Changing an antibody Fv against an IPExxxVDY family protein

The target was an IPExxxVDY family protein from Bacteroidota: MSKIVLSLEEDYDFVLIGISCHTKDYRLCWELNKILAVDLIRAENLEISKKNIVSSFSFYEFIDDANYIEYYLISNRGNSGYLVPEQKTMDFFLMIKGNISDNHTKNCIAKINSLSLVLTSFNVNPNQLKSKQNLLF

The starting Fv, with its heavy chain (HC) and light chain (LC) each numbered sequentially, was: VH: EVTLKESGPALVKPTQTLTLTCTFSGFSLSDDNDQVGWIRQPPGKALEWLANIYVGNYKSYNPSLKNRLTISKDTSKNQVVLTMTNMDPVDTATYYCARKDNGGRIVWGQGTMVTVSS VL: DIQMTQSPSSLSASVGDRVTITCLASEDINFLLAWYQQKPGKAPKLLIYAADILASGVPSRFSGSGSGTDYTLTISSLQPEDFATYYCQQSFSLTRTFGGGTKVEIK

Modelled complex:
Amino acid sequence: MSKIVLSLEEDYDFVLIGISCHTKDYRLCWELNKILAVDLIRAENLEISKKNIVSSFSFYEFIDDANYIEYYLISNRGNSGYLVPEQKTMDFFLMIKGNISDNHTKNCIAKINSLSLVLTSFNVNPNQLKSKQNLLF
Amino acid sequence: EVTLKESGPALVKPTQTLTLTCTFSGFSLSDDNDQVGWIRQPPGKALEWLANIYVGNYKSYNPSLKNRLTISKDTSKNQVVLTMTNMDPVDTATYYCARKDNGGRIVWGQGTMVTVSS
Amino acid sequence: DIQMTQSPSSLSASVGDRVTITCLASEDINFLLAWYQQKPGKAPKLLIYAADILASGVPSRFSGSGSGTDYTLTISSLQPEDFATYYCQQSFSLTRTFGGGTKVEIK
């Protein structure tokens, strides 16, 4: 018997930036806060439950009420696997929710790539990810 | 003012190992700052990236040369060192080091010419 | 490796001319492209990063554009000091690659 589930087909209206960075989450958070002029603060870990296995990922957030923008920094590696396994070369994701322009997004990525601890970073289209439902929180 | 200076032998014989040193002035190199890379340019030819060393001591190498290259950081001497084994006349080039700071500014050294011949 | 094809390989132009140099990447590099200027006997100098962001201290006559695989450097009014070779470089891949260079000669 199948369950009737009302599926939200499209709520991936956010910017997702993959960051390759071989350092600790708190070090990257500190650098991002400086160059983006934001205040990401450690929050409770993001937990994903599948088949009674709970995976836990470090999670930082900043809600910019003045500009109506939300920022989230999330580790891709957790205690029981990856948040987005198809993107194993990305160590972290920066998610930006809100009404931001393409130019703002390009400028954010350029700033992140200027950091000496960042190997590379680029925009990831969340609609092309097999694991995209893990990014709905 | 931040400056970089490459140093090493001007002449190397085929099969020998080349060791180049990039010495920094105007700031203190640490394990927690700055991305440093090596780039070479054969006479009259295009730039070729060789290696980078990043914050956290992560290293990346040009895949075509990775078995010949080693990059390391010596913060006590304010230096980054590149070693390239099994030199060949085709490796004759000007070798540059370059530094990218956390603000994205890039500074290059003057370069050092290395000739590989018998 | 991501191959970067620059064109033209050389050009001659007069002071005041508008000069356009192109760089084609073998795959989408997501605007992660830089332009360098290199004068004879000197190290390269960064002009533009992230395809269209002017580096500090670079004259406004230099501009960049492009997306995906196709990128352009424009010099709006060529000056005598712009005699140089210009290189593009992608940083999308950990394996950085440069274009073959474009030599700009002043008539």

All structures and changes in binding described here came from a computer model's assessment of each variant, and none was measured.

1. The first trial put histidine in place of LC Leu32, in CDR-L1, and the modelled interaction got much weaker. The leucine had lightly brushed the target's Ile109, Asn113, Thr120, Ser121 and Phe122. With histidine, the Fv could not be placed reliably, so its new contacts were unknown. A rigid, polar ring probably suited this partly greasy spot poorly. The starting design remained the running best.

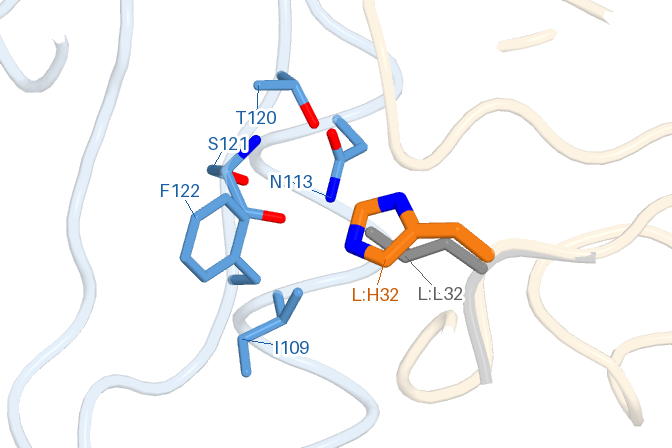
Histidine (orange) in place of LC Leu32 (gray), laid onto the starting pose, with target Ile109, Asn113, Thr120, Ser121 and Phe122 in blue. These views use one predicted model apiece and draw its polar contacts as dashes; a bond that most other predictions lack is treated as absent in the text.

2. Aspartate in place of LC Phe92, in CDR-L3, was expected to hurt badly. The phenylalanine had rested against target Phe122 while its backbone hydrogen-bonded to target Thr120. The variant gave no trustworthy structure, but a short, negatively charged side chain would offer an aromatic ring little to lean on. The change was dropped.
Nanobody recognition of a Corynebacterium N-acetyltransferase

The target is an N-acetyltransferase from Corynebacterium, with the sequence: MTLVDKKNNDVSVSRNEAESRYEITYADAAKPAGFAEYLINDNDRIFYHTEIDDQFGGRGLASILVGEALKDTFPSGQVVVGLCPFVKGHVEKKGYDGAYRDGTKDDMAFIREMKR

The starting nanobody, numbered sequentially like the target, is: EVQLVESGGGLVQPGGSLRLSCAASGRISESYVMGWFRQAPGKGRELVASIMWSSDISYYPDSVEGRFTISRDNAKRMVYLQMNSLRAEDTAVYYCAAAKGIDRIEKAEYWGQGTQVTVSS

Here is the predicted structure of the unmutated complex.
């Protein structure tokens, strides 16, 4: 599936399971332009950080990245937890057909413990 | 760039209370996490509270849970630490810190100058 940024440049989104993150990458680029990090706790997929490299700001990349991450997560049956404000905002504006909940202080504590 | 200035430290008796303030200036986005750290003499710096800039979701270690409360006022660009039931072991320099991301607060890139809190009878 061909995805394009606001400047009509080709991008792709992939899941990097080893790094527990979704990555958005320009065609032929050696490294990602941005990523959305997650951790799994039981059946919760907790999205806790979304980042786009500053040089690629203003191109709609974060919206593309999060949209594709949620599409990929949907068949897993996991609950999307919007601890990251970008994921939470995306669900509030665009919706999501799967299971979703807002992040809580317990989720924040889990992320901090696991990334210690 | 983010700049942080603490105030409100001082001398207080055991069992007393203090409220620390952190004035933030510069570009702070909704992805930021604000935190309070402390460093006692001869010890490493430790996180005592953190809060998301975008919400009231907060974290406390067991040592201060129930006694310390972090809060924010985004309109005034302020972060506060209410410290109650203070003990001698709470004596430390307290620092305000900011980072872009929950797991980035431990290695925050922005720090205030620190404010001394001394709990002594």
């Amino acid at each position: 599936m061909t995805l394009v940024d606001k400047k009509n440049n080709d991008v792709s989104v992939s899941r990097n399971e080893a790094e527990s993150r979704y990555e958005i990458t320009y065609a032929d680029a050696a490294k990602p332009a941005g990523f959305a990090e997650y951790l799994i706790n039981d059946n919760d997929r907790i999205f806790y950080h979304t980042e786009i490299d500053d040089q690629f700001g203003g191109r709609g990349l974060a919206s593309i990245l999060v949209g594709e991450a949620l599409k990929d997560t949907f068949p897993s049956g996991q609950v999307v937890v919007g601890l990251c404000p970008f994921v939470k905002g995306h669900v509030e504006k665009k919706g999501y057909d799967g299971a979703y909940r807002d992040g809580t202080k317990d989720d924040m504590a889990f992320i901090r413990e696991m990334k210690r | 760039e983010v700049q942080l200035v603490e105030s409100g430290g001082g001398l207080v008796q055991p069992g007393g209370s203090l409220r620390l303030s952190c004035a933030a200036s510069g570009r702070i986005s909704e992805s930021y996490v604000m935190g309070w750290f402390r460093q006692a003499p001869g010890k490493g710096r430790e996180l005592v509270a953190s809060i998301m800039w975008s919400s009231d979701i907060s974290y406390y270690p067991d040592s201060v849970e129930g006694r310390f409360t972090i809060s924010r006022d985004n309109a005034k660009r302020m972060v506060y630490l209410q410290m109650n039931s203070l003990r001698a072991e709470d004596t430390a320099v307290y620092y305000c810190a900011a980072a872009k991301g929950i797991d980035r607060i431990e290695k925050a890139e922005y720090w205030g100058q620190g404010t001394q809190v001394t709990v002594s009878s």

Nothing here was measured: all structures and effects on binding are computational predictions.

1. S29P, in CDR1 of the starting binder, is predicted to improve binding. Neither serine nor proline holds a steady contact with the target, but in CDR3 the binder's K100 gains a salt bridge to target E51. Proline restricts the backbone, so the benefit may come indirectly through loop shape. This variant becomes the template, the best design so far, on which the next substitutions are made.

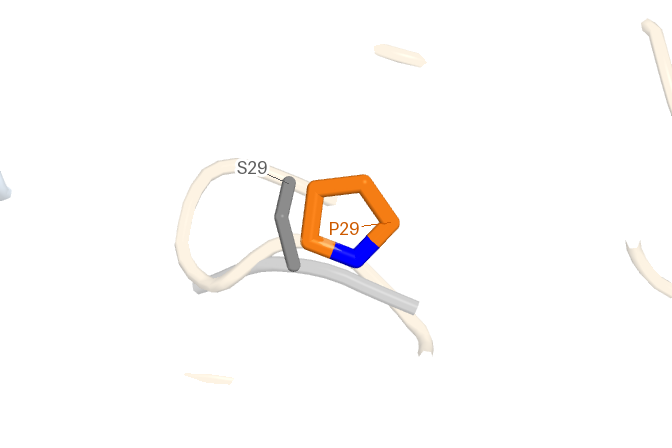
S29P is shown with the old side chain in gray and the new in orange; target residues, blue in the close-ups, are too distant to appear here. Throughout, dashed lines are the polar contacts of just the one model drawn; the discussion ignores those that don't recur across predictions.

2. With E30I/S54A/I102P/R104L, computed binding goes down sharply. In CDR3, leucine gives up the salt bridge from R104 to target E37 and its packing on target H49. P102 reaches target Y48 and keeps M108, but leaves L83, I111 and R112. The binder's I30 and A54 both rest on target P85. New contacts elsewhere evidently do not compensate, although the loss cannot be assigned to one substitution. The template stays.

---+---

Select every line of the material above holding the word "sequence" and copy it.

■ **SOLVED PROBLEM**
Amino acid sequence: MSKIVLSLEEDYDFVLIGISCHTKDYRLCWELNKILAVDLIRAENLEISKKNIVSSFSFYEFIDDANYIEYYLISNRGNSGYLVPEQKTMDFFLMIKGNISDNHTKNCIAKINSLSLVLTSFNVNPNQLKSKQNLLF
Amino acid sequence: EVTLKESGPALVKPTQTLTLTCTFSGFSLSDDNDQVGWIRQPPGKALEWLANIYVGNYKSYNPSLKNRLTISKDTSKNQVVLTMTNMDPVDTATYYCARKDNGGRIVWGQGTMVTVSS
Amino acid sequence: DIQMTQSPSSLSASVGDRVTITCLASEDINFLLAWYQQKPGKAPKLLIYAADILASGVPSRFSGSGSGTDYTLTISSLQPEDFATYYCQQSFSLTRTFGGGTKVEIK
The target is an N-acetyltransferase from Corynebacterium, with the sequence: MTLVDKKNNDVSVSRNEAESRYEITYADAAKPAGFAEYLINDNDRIFYHTEIDDQFGGRGLASILVGEALKDTFPSGQVVVGLCPFVKGHVEKKGYDGAYRDGTKDDMAFIREMKR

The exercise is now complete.